Inhibition in the dynamics of selective attention: an integrative model for negative priming

Abstract

We introduce a computational model of the negative priming (NP) effect that includes perception, memory, attention, decision making, and action. The model is designed to provide a coherent picture across competing theories of NP. The model is formulated in terms of abstract dynamics for the activations of features, their binding into object entities, their semantic categorization as well as related memories and appropriate reactions. The dynamic variables interact in a connectionist network which is shown to be adaptable to a variety of experimental paradigms. We find that selective attention can be modeled by means of inhibitory processes and by a threshold dynamics. From the necessity of quantifying the experimental paradigms, we conclude that the specificity of the experimental paradigm must be taken into account when predicting the nature of the NP effect.
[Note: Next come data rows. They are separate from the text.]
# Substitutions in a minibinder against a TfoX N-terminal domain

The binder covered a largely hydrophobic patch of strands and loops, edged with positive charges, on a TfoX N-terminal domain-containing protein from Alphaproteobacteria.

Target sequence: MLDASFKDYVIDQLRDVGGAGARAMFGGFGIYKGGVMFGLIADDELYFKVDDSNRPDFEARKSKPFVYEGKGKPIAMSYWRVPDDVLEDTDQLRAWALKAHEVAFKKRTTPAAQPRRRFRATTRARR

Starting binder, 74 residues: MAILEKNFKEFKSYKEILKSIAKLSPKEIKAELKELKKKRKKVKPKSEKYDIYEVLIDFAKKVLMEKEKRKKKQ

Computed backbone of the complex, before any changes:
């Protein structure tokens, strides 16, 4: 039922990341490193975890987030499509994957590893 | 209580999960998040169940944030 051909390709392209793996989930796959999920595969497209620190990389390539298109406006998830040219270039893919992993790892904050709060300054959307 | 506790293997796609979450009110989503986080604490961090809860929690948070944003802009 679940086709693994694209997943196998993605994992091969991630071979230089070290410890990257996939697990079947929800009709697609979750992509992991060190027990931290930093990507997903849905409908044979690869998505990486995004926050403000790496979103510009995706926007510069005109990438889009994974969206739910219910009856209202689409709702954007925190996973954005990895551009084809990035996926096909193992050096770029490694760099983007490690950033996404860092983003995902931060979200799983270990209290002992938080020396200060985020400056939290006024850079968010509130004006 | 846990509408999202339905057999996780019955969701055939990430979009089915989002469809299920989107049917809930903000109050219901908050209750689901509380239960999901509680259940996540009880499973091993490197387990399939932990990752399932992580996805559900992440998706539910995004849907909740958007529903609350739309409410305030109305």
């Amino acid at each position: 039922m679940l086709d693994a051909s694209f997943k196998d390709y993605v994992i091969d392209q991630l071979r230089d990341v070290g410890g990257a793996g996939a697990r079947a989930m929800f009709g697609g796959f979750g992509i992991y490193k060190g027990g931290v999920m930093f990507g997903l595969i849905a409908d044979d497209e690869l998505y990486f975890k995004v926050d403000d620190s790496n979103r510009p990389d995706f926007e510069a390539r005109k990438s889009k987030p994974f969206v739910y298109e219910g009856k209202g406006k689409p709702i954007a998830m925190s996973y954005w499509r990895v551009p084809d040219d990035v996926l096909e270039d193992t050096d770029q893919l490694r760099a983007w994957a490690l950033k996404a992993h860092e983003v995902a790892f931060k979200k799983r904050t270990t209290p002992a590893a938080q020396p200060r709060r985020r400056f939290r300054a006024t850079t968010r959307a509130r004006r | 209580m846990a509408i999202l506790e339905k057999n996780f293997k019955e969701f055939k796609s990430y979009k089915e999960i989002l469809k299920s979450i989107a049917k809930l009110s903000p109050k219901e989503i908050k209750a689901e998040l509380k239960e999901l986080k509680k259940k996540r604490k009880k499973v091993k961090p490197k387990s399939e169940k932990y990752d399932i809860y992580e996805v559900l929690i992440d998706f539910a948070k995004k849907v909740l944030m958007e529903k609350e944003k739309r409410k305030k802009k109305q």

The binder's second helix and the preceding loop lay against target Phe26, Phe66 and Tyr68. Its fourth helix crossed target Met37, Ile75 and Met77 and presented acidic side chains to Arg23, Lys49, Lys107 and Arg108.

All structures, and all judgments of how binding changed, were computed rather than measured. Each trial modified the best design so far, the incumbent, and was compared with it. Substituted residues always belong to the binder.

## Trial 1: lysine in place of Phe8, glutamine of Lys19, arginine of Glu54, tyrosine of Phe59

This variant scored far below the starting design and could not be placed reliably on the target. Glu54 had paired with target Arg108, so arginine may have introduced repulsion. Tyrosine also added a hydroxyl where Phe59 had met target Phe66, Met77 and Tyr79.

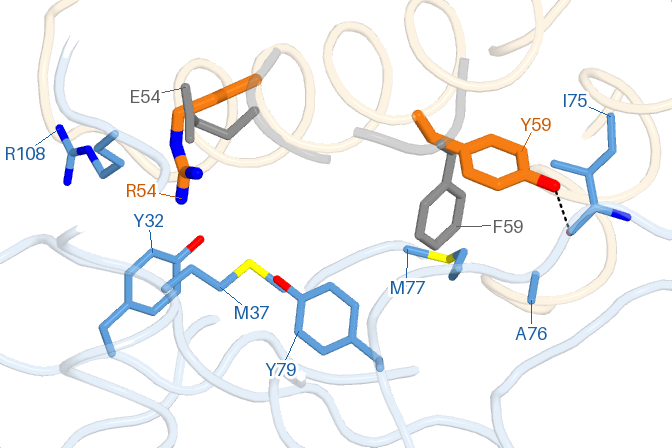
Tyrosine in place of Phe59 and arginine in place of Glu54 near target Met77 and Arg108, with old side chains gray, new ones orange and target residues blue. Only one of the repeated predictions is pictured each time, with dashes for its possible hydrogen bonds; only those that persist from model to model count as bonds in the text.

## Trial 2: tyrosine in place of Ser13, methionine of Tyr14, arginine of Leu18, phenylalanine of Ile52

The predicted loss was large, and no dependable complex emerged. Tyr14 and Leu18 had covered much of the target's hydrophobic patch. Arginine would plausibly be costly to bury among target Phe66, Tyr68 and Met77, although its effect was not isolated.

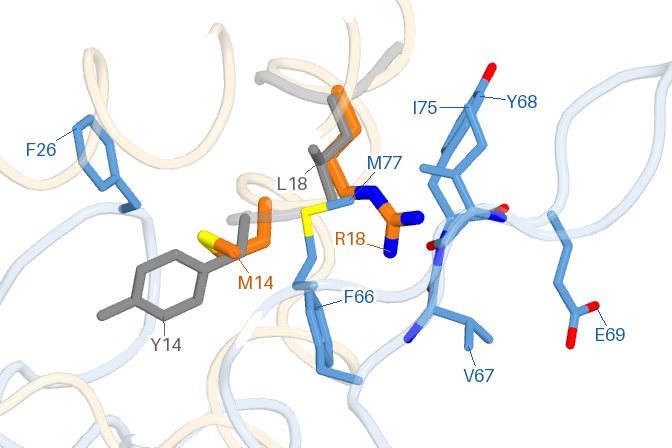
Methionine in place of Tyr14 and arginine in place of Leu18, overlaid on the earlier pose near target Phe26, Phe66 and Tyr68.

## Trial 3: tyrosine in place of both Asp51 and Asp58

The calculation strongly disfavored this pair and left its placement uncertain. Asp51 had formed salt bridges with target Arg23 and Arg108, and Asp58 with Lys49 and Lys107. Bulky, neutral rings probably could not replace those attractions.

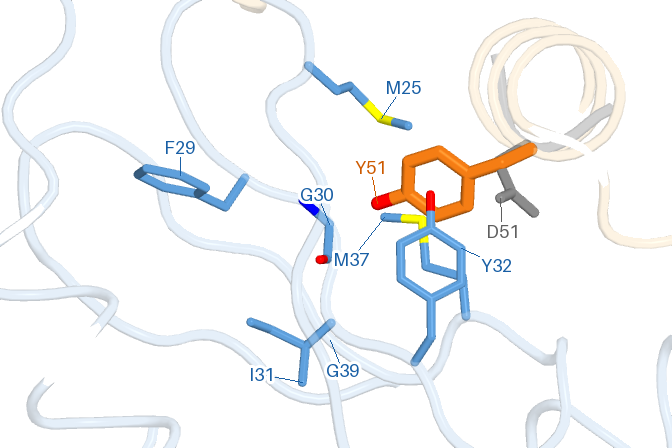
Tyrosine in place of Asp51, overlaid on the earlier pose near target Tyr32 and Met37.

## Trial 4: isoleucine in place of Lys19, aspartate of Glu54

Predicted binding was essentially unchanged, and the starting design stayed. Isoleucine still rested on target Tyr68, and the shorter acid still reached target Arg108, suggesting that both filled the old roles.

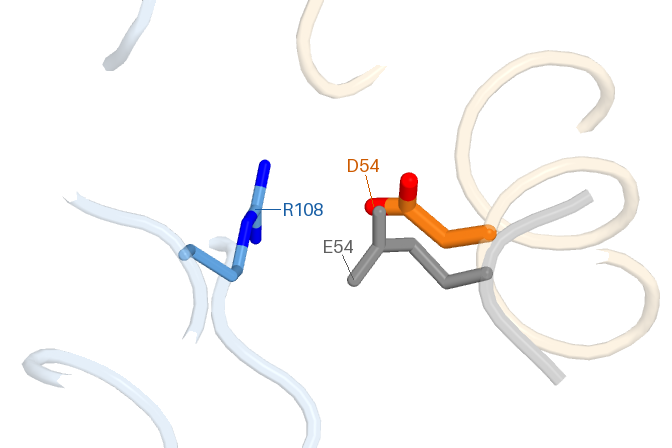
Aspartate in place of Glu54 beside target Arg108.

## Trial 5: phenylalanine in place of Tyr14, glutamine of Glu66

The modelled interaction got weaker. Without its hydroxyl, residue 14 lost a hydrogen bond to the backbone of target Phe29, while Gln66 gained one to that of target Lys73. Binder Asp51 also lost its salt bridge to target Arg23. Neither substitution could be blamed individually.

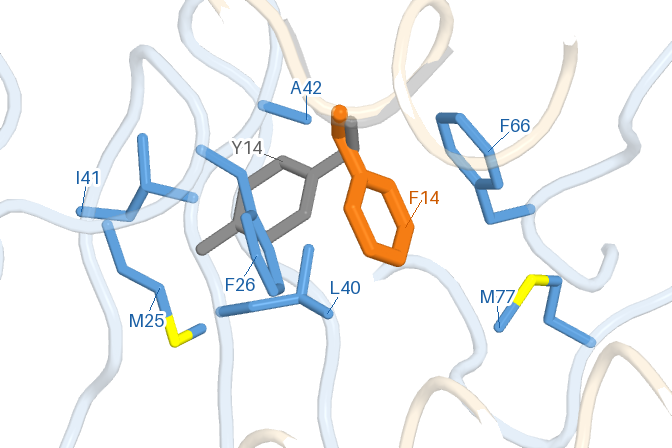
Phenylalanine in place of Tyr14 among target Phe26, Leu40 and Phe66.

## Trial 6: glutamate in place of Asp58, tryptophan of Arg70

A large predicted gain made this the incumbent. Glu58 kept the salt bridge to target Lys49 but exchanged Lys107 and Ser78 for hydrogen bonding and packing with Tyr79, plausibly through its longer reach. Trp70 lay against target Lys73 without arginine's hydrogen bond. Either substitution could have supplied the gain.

Keywords: computational modeling; connectionist models; negative priming; selective attention.

Figure 1

Example of a sequence of stimuli. Consecutive screens are shown. Either stimuli or a blank screen followed by a fixation cross is displayed. Acronyms are explained in Table 1.

Figure 2

Four different paradigms for NP. (A) The location priming paradigm reveals NP in the encoding of space. (B) The flanker task implements a stimulus response mapping. (C) Responses are given as vocalization in the voicekey paradigm. (D) The word-picture comparison paradigm has the advantage of a disentanglement of target identity and response. The examples have been adapted such that green always defines the target.

Figure 3

Interaction scheme of the different components of the GMNP. Perceived stimuli are decomposed into single features, each of which is represented in a single variable in the corresponding layer. Object identity is maintained by activations in the binding layer, associating the different features of a stimulus object. Most paradigms require a semantic evaluation of the stimuli in order to generate a response. Therefore, the semantic layer gates information flow from the relevant features to the action layer which decides on the action to perform. Parallel to the information flow from perception to action a so-called central executive steers the model behavior with regard to the current task, i.e., providing information about the target and the mapping of semantic variables to actions. According to the similarity of the percept and a memorized stimulus configuration, the memory layer feeds back information of the former trial. The similarity signal also affects the effectiveness of transmission between features, semantic layer and actions as well as between memory itself and actions, the latter inversely to the first.

Figure 4

Normalized average firing rate of the network as a response to input (applied from time step 0 to 50 indicated by the gray shaded region) and no input (blue). The firing rate is determined by binning the spikes in each time step. Normalization is performed by division by the average maximum firing rate at time 50. The fraction of two subsequent firing rates, which corresponds to the time constant in an exponential fixed-point dynamics, is shown in red. Black lines show the means of the respective red lines. The deviation of the blue curve from a purely exponential dynamics is apparent, but quite small, justifying the simplified dynamics as described in the text.

Figure 5

Distribution of membrane potentials averaged over 10,000 trials. Note that the potentials are mostly uniformly distributed, as the color map only covers values from 0.0098 to 0.0115. Nevertheless, the fine grained plot reveals the processes generating the firing rates analyzed in Figure 4: initially all neurons are pushed toward higher membrane potential by the input, leaving a relative gap that is propagated upwards. Then, assemblies of neurons that are characterized by increased membrane potentials form when the recurrent input builds up. Finally, the system relaxes and the less regular spikes rebuild a more equally distributed picture until no further spikes are generated.

Figure 6

Activation traces over time in the different layers of the GMNP in the voicekey paradigm described in Section 2.2. Different colors correspond to different variables in the respective layer. A few traces are to be highlighted: solid blue lines in both the semantic and the action layer correspond to the respective threshold variable, black in the episodic memory layer denotes the strength of the memory trace, yellow is the uncertainty region for the old-new signal which is drawn in orange. The model is in classical episodic-retrieval mode, see Section 3.1. Targets are boosted and the entire episode retrieved. Retrieval is apparent in the plots by the re-rise of formerly active variables.

Figure 7

Activation traces over time in the relevant layers of the GMNP in the comparison paradigm. For coloring see Figure 6. The model is tuned to distractor inhibition mode, see Section 3.1. Two different conditions are shown: DTs, the former target becomes the current target and the reaction switches (from no to yes in this case); and DTr, again the former distractor becomes the current target but now the reaction does not switch (yes in both prime and probe trial). This plot illustrates the difficulty of comparing theories that are developed in a different context. Distractor inhibition theory itself is not able to explain a reaction time difference between the two conditions, as it is only formulated on a semantic level. Indeed GMNP does not show a difference in the traces except in the action layer, where persistent activation and relative inhibition causes the observed effects.